Ceramic Materials for Nuclear Energy Research and Applications: Fuel Performance Modeling and Fundamental Defect Science in Ceramics
Sponsored by: TMS Structural Materials Division, TMS: Advanced Characterization, Testing, and Simulation Committee, TMS: Energy Committee, TMS: Nuclear Materials Committee
Program Organizers: Xian-Ming Bai, Virginia Tech; Yongfeng Zhang, Idaho National Laboratory; Maria Okuniewski, Purdue University; Donna Guillen, Idaho National Laboratory; Marat Khafizov, Ohio State University; Thierry Wiss, European Commission- JRC -Institute of Transuranium Elements – Germany

Monday 2:00 PM
February 27, 2017
Room: Palomar
Location: Marriott Marquis Hotel

Session Chair: Michael Tonks, Penn State University; Chris Stanek, Los Alamos National Laboratory


2:00 PM  Invited
Highlights of Ceramic Nuclear Fuel Research within the Nuclear Energy Advanced Modeling and Simulation (NEAMS) Program: Chris Stanek1; 1Los Alamos National Laboratory
    The US Department of Energy – Office of Nuclear Energy program Nuclear Energy Advanced Modeling and Simulation (NEAMS) is developing a mechanistic computational toolset for nuclear fuel design and/or analysis.
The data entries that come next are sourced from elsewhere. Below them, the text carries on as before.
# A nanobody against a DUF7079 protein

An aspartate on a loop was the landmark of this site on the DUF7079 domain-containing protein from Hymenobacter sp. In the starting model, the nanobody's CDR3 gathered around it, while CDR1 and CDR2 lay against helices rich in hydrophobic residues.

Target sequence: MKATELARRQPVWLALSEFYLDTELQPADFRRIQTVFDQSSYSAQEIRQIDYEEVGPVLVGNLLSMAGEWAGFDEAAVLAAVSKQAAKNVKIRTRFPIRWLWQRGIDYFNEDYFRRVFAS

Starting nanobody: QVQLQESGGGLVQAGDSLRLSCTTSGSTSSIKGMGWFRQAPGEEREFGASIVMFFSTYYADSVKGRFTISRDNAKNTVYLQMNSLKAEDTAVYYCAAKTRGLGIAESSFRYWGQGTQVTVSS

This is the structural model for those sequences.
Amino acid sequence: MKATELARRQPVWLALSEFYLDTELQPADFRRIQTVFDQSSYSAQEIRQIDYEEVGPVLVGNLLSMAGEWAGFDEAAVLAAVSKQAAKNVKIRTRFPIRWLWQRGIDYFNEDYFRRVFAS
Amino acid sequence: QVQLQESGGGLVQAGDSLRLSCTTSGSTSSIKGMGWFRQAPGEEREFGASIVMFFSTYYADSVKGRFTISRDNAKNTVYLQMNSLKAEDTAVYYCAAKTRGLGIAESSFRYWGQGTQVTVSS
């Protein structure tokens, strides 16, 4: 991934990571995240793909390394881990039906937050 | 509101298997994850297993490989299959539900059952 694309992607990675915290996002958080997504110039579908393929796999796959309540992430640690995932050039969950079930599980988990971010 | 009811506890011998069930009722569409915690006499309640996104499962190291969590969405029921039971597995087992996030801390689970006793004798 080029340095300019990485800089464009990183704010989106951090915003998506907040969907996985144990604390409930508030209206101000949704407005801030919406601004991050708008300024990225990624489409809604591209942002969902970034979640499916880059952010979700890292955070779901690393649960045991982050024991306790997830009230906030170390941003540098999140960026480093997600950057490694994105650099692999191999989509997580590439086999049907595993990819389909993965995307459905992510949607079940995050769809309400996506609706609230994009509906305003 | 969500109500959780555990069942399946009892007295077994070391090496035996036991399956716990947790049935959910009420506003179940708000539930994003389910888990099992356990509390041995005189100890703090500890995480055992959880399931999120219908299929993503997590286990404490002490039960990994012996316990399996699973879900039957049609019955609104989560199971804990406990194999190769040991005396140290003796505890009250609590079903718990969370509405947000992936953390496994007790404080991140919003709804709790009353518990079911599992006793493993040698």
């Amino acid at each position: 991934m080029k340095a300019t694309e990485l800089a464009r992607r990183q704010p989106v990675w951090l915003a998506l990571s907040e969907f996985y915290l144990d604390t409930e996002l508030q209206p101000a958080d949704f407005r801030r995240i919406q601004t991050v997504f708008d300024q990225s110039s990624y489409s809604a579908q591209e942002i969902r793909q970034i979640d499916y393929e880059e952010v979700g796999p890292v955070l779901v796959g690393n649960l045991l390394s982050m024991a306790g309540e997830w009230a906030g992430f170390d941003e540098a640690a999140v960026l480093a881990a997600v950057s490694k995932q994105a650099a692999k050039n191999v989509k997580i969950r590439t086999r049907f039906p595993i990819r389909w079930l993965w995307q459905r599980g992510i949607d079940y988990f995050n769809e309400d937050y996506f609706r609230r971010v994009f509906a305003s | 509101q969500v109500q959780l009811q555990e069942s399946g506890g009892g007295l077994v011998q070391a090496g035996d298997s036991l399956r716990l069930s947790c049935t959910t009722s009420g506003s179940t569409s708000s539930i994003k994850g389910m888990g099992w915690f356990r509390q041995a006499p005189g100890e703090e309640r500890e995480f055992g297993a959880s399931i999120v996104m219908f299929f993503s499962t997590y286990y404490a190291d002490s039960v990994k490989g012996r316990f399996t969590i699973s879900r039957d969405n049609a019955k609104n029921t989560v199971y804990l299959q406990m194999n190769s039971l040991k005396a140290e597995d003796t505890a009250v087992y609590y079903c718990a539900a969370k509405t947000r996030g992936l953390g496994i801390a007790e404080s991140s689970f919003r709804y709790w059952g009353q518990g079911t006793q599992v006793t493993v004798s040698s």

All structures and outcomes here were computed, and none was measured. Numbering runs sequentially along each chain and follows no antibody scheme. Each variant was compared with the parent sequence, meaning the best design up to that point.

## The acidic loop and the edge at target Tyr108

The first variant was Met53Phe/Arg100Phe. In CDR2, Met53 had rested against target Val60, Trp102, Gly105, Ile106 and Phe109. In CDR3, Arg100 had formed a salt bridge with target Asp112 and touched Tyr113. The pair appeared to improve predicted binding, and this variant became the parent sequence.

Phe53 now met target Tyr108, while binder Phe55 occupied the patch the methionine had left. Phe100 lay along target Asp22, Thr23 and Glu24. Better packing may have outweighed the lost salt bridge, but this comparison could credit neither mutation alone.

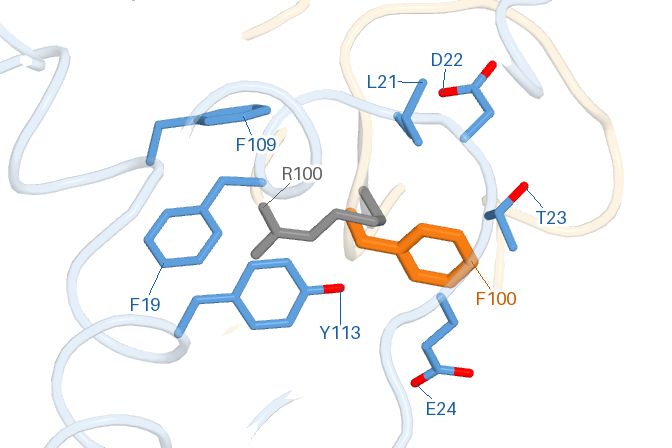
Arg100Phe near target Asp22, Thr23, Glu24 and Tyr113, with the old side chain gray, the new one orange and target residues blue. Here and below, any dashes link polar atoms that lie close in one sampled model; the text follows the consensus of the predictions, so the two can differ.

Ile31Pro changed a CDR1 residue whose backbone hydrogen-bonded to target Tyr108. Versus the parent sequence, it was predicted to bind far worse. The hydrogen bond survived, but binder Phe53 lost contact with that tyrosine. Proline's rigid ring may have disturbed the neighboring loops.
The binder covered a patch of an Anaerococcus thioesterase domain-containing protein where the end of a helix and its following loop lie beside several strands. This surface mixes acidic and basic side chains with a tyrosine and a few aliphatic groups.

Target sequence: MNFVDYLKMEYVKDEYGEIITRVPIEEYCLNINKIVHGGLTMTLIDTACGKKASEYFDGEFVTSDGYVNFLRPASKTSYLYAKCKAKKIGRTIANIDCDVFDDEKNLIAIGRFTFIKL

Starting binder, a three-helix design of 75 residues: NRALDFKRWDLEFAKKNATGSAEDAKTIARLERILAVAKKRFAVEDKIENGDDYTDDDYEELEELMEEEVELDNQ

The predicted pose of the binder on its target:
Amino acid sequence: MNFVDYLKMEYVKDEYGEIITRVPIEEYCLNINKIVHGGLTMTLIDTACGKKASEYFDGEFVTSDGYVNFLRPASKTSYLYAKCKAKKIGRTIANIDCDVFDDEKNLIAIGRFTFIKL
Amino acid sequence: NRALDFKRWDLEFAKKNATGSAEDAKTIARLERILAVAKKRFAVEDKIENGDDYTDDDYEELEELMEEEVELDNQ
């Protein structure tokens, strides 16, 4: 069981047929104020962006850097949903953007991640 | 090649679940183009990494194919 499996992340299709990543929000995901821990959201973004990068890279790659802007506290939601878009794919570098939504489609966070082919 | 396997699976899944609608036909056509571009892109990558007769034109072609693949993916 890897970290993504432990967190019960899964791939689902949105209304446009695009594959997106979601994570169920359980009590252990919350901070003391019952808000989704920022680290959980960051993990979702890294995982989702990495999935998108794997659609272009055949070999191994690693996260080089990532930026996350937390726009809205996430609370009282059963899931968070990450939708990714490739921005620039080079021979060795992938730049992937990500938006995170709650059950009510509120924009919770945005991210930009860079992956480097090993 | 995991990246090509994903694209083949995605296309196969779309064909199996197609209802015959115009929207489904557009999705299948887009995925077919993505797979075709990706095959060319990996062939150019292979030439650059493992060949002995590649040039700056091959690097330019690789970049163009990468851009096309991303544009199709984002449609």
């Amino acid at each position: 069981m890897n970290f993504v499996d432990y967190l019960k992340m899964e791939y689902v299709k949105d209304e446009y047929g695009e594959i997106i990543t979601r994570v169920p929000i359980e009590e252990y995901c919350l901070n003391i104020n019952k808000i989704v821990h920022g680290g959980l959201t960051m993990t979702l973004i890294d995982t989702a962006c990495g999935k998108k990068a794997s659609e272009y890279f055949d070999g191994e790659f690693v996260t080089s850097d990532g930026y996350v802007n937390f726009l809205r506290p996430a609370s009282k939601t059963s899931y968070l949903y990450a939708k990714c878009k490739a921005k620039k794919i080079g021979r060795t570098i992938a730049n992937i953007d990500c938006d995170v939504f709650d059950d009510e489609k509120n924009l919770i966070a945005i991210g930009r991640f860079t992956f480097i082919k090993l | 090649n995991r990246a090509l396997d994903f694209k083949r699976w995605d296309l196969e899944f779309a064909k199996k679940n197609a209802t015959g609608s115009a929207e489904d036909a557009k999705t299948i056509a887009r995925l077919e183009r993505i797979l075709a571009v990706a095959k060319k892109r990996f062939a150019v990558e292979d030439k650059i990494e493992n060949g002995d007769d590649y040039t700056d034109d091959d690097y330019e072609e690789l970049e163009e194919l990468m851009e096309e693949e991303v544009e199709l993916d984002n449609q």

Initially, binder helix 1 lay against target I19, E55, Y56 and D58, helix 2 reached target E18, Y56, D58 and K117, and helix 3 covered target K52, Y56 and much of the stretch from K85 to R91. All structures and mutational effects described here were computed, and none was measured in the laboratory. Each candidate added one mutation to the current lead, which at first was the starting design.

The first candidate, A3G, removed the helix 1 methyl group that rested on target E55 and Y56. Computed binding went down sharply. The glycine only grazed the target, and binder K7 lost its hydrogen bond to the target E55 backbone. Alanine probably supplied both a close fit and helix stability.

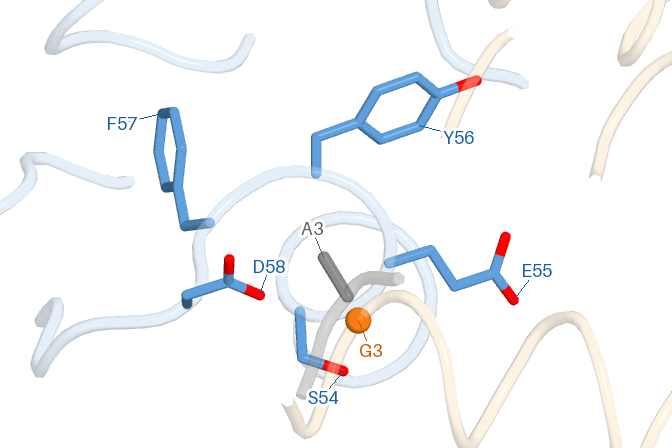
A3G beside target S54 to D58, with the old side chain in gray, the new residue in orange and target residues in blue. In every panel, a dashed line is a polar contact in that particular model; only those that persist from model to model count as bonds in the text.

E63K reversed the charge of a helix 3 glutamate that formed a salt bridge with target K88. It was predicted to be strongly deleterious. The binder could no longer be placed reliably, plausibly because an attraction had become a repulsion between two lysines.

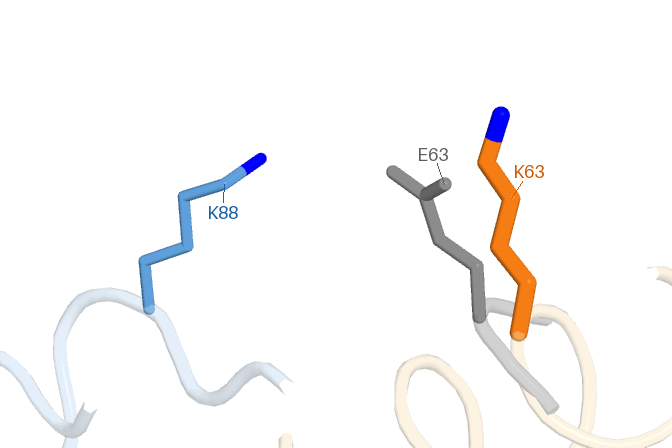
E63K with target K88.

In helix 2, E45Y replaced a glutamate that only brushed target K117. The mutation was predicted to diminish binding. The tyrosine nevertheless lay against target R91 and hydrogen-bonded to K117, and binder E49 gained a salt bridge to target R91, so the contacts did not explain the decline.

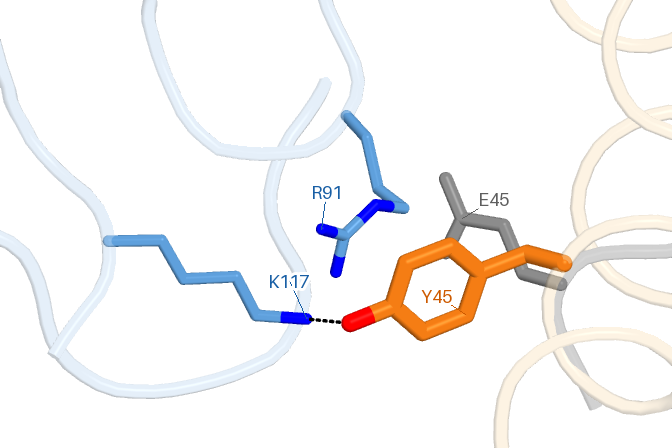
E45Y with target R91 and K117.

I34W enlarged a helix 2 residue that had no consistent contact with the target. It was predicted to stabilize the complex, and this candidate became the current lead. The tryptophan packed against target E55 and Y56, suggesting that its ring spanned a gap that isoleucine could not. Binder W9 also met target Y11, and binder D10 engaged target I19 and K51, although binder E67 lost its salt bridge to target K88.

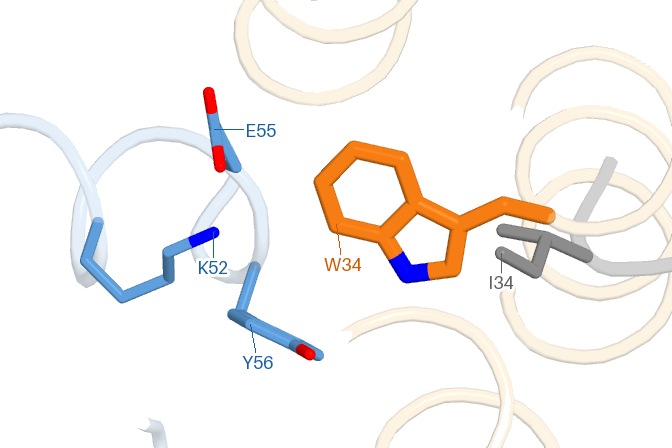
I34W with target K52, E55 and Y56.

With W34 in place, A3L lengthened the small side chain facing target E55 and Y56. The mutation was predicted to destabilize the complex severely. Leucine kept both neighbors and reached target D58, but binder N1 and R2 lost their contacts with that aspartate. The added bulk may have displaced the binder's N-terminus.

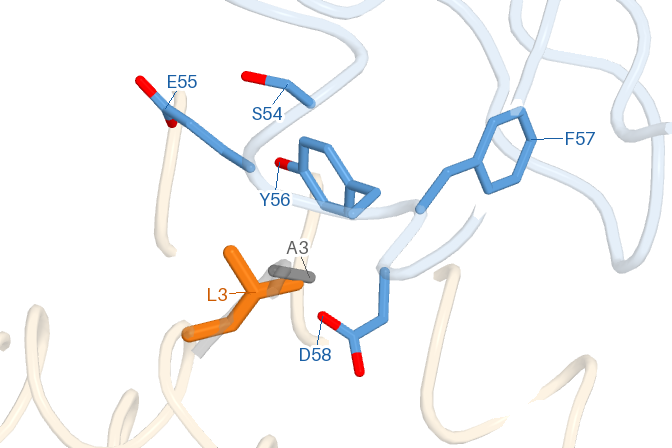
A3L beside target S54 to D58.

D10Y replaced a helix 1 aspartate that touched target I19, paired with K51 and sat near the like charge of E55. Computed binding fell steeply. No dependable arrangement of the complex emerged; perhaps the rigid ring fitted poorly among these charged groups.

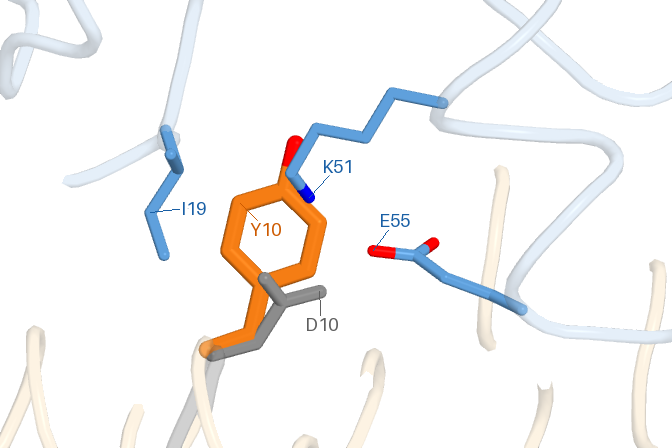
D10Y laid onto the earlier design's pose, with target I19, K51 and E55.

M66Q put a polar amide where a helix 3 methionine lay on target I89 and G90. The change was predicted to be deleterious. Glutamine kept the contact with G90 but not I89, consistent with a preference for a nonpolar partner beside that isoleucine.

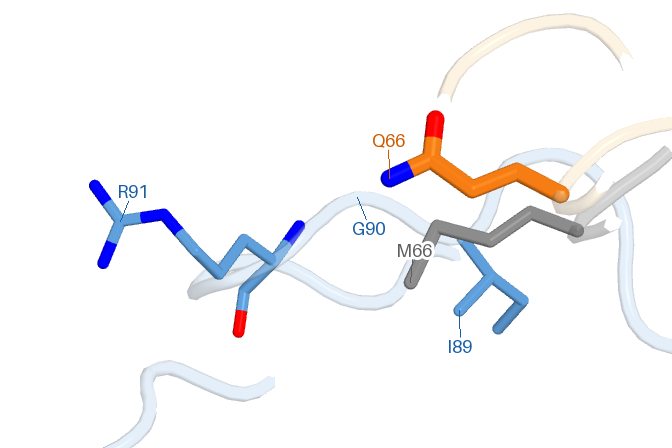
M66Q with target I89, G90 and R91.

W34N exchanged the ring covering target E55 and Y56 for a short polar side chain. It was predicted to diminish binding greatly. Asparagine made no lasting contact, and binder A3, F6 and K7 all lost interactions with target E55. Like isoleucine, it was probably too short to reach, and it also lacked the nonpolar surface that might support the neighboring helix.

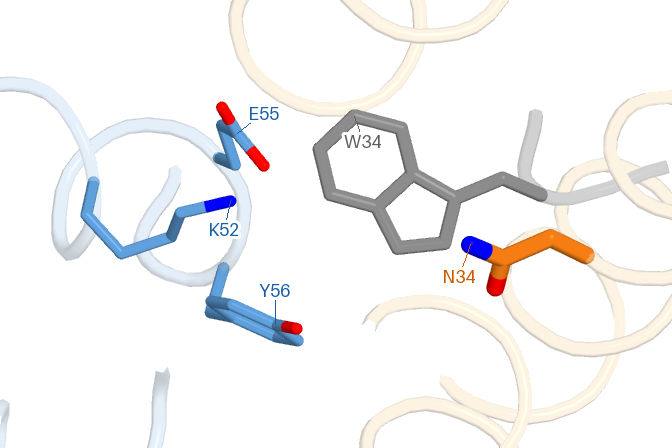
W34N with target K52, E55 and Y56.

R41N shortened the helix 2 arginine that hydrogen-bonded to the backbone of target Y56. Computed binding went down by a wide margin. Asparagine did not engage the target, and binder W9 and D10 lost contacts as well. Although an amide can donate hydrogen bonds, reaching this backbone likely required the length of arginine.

Multiscale materials modeling of ceramic nuclear fuel is an important element of this approach in order to allow the transition from empirical to more mechanistic models. By design, atomic and mesoscale models are necessarily connected to the development of an advanced fuel performance code. In this talk, several highlights of ceramic nuclear fuel research within this approach will be provided. Specifically, recent developments pertaining to thermal conductivity and fission product behavior in uranium dioxide will be discussed. Also, extension of this work to uranium silicide-based fuels will be presented.

2:30 PM  
Modeling the Effect of Percolation on Fission Gas Release in UO2 Nuclear Fuels: Larry Aagesen1; Daniel Schwen1; 1Idaho National Laboratory
    The release of fission gases from UO2 fuel pellets has an important impact on the performance of the fuel element. The process of accumulation and release of fission gases occurs in three stages: 1) the diffusion of fission gas atoms to grain boundaries and accumulation there, 2) nucleation and growth of fission gas bubbles at grain boundaries, and 3) percolation of grain boundary bubbles, leading to connection to a free surface and release of the fission gases to the plenum. A phase-field model of fission gas bubbles has been developed, and is used to investigate the percolation process at the microstructural level. Additionally, the physics of percolation have been incorporated to an engineering-scale model in the BISON code. Results from both length scales and a strategy for linking the two will be discussed.

2:50 PM  
Irradiation-induced Recrystallization in UO2: A Phase Field Study: Karim Ahmed1; Xianming Bai1; Yongfeng Zhang1; Daniel Schwen1; Cody Permann1; Bulent Biner1; 1Idaho National Laboratory
    We present a quantitative phase field model for investigating the irradiation-induced recrystallization. The model takes into consideration the evolution of dislocation density and the migration of grain boundaries. As such, the model captures both the nucleation of subgrains and their subsequent growth into stable grains. The nucleation of new subgrains is attributed to the high deformation energy of the existing grains due to the presence of high dislocation density. The numerical implementation of the model was carried out using MARMOT, the mesoscale simulator developed at Idaho National Laboratory. The model predicts a threshold dislocation density for nucleation of the subgrains that depends on the surface energy and elastic modulus of the material and irradiation temperature. The model has been applied to investigate the recrystallization in UO2. The generalization of the model to capture all the features of the high burn-up structure formation in nuclear fuel is discussed.

3:10 PM  
Sensitivity Analysis and Uncertainty Quantification of the MARMOT Mesoscale Fuel Performance Code: Marina Sessim1; Michael Tonks1; Jie Lian2; 1Pennsylvania State University; 2Rensselaer Polytechnic Institute
    MARMOT is a mesoscale fuel performance code under development by the Nuclear Energy Advanced Modeling and Simulation Program. It predicts the coevolution of microstructure and properties in reactor fuel and cladding materials. While MARMOT is a powerful tool already in use to inform the development of mechanistic materials models of fuel and cladding behavior, it is critical to understand the propagation of uncertainty in the model predictions. In this study we use the DAKOTA software to evaluate the sensitivity of effective thermal conductivity and fracture behavior calculations of UO2 using MARMOT to a wide range of parameters. Furthermore, we investigate the impact of parameter uncertainty, including distributions, means and standard deviations, on the predicted responses. Understanding the model uncertainty is a critical first step in validating the thermal conductivity and fracture models in MARMOT, such that a statistical comparison can be made between the simulation results and experimental data.